Foto: Kepadatan yang terjadi di Stasiun Manggarai akibat perubahan rute dan pola operasional KRL

Sabtu, 04 Juni 2022

Baru kali ini Ariska Putri merasakan horornya situasi di Stasiun Manggarai, Jakarta Selatan. Situasi di stasiun pada Sabtu 28 Mei lalu mengingatkannya kepada film Korea Selatan berjudul Train to Busan. Film yang dibintangi oleh aktor kenamaan Gong Yoo ini bercerita tentang perjalanan sebuah kereta listrik cepat dengan rute Seoul ke Busan. Stasiun pemberangkatan kereta ini berubah mencekam ketika diserang oleh sekelompok zombie. Satu per satu penumpang ikutan berubah menjadi zombie dan menyerang penumpang lain.

“Sejak ada perubahan ini manusianya makin brutal. Ini, mah, rasanya lebih serem dari Train to Busan. Soalnya ini aku ngalamin langsung, lebih nyata. Padahal ini baru pukul 06.00 WIB, gimana nanti yang pukul 09.00 WIB,” cerita Ariska saat dihubungi detikX.

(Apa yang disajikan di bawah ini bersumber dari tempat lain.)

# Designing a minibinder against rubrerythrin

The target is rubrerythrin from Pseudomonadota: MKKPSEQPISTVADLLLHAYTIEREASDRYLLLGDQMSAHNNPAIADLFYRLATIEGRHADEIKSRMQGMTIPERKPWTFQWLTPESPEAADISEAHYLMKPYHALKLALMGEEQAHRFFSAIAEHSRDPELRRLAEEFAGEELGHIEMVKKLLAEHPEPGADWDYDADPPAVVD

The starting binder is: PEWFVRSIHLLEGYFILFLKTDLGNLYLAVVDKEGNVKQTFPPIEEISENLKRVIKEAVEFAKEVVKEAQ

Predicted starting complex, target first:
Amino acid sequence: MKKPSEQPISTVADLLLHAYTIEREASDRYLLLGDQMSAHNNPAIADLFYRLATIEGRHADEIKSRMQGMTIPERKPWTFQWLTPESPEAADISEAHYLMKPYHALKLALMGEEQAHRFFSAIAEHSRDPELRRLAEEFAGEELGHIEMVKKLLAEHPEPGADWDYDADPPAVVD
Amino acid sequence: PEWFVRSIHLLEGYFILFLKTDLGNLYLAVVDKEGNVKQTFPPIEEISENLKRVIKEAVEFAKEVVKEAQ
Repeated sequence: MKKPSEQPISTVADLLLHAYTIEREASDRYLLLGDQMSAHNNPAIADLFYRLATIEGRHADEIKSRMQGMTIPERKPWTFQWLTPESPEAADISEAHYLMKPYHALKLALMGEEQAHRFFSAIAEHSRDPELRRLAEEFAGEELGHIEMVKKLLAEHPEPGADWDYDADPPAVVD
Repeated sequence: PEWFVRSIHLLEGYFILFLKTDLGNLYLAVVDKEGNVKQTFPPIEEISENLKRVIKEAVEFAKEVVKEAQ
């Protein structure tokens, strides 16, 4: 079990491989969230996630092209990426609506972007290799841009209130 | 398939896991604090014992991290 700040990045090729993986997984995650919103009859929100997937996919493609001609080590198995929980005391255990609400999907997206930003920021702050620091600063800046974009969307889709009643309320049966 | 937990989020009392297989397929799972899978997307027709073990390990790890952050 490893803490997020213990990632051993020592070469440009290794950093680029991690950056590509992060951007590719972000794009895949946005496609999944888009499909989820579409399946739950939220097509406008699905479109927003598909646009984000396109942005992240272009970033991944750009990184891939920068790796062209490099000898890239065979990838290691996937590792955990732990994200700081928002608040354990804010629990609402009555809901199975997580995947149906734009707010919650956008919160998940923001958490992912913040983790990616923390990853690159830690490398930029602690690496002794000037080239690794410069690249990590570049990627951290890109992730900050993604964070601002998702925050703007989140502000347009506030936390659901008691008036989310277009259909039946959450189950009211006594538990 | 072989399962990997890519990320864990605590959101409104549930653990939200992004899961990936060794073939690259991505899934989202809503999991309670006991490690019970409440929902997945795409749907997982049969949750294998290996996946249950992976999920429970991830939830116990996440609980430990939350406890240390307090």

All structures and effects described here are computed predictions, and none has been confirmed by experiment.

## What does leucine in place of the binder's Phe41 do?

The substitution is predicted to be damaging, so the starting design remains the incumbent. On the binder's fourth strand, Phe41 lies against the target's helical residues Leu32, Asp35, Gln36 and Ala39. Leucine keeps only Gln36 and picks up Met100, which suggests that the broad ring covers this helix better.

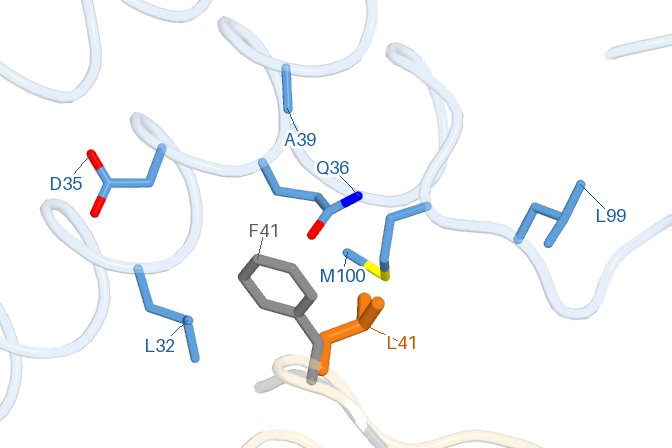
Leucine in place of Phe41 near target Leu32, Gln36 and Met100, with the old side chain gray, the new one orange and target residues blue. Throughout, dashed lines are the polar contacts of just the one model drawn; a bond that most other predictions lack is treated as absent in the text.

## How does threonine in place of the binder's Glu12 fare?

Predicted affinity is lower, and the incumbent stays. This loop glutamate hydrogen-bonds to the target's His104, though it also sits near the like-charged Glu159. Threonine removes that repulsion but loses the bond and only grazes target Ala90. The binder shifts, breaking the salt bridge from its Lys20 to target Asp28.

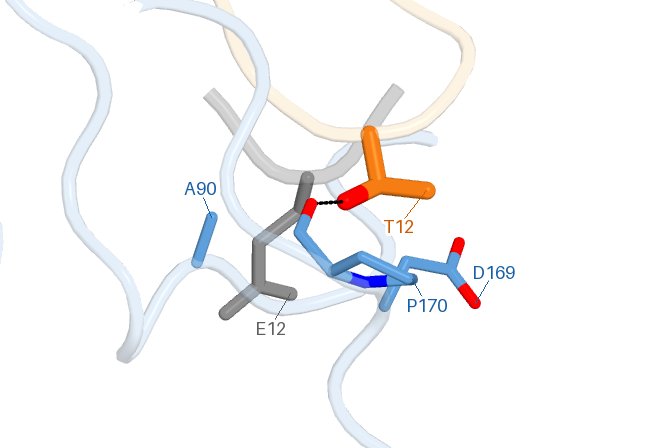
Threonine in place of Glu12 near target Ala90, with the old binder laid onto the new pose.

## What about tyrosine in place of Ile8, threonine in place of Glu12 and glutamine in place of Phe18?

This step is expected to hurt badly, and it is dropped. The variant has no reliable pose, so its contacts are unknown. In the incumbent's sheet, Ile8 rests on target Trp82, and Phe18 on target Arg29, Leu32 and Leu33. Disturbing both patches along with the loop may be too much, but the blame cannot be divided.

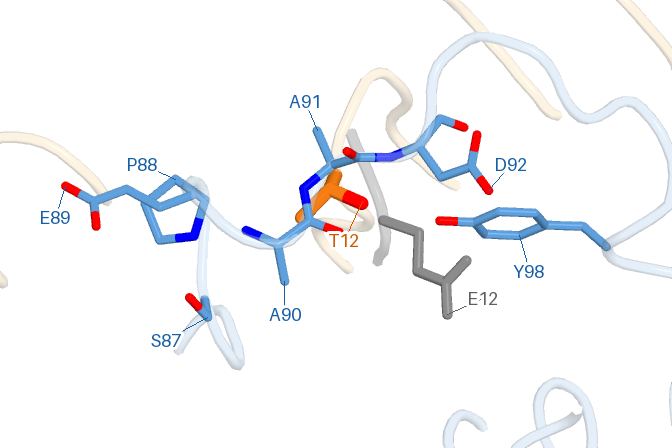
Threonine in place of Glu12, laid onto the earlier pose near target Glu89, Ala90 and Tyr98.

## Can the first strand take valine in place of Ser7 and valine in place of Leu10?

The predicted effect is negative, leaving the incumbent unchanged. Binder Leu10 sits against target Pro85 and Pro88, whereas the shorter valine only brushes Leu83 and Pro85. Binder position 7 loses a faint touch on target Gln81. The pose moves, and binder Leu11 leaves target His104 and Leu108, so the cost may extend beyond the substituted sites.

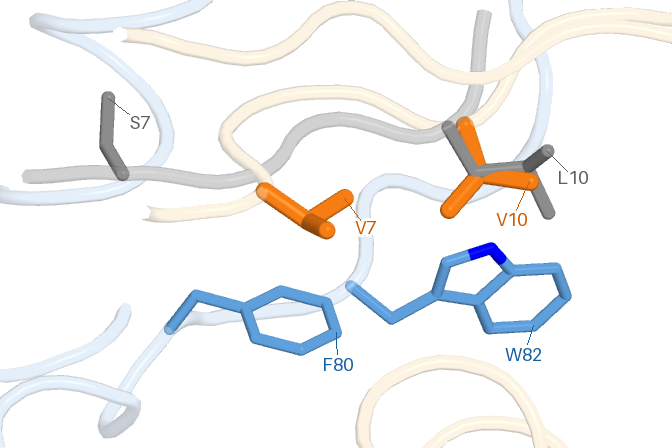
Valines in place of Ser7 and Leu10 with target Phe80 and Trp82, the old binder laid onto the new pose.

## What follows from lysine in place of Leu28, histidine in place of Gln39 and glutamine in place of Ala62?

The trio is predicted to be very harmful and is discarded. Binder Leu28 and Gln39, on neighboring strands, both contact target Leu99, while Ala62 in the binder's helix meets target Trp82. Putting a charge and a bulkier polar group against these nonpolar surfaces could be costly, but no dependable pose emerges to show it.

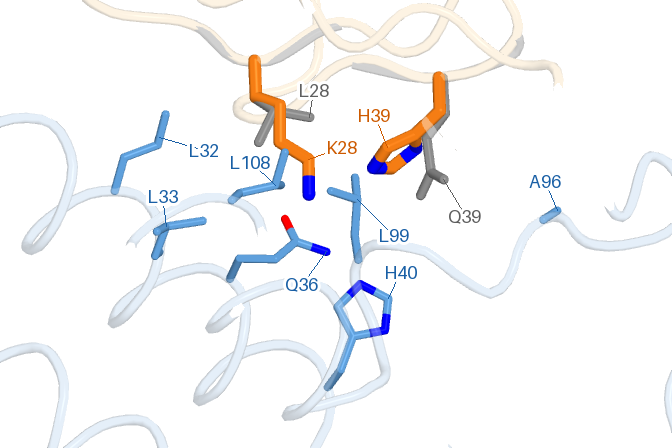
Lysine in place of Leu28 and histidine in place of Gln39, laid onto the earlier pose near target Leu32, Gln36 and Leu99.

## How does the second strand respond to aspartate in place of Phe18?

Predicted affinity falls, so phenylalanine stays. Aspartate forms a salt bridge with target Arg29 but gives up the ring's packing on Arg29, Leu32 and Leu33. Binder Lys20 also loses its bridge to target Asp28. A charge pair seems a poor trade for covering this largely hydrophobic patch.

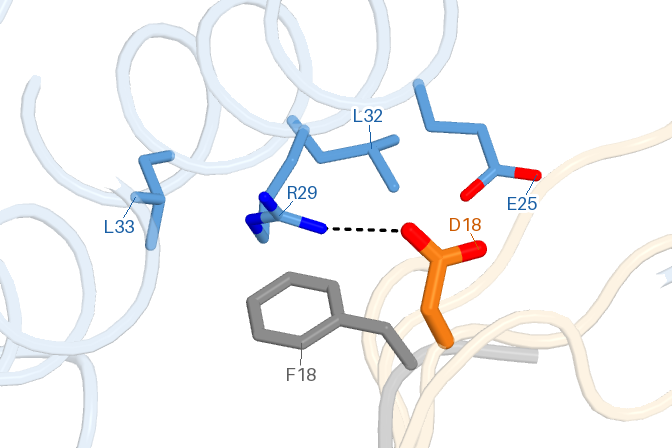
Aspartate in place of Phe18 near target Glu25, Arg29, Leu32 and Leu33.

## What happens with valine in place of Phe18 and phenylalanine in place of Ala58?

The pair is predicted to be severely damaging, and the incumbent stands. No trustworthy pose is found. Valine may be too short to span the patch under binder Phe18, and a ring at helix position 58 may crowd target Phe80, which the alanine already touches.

Ariska kaget bukan main dengan kepadatan yang tak biasa di Stasiun Manggarai. Sejak resmi menjadi pengguna di masa awal pandemi COVID-19 tahun 2020, Ariska belum pernah merasakan terhimpit di antara penumpang lain saat ingin berganti peron. Apalagi kejadian ini terjadi di hari Sabtu di mana seharusnya stasiun lebih lenggang karena sebagian penumpang libur bekerja.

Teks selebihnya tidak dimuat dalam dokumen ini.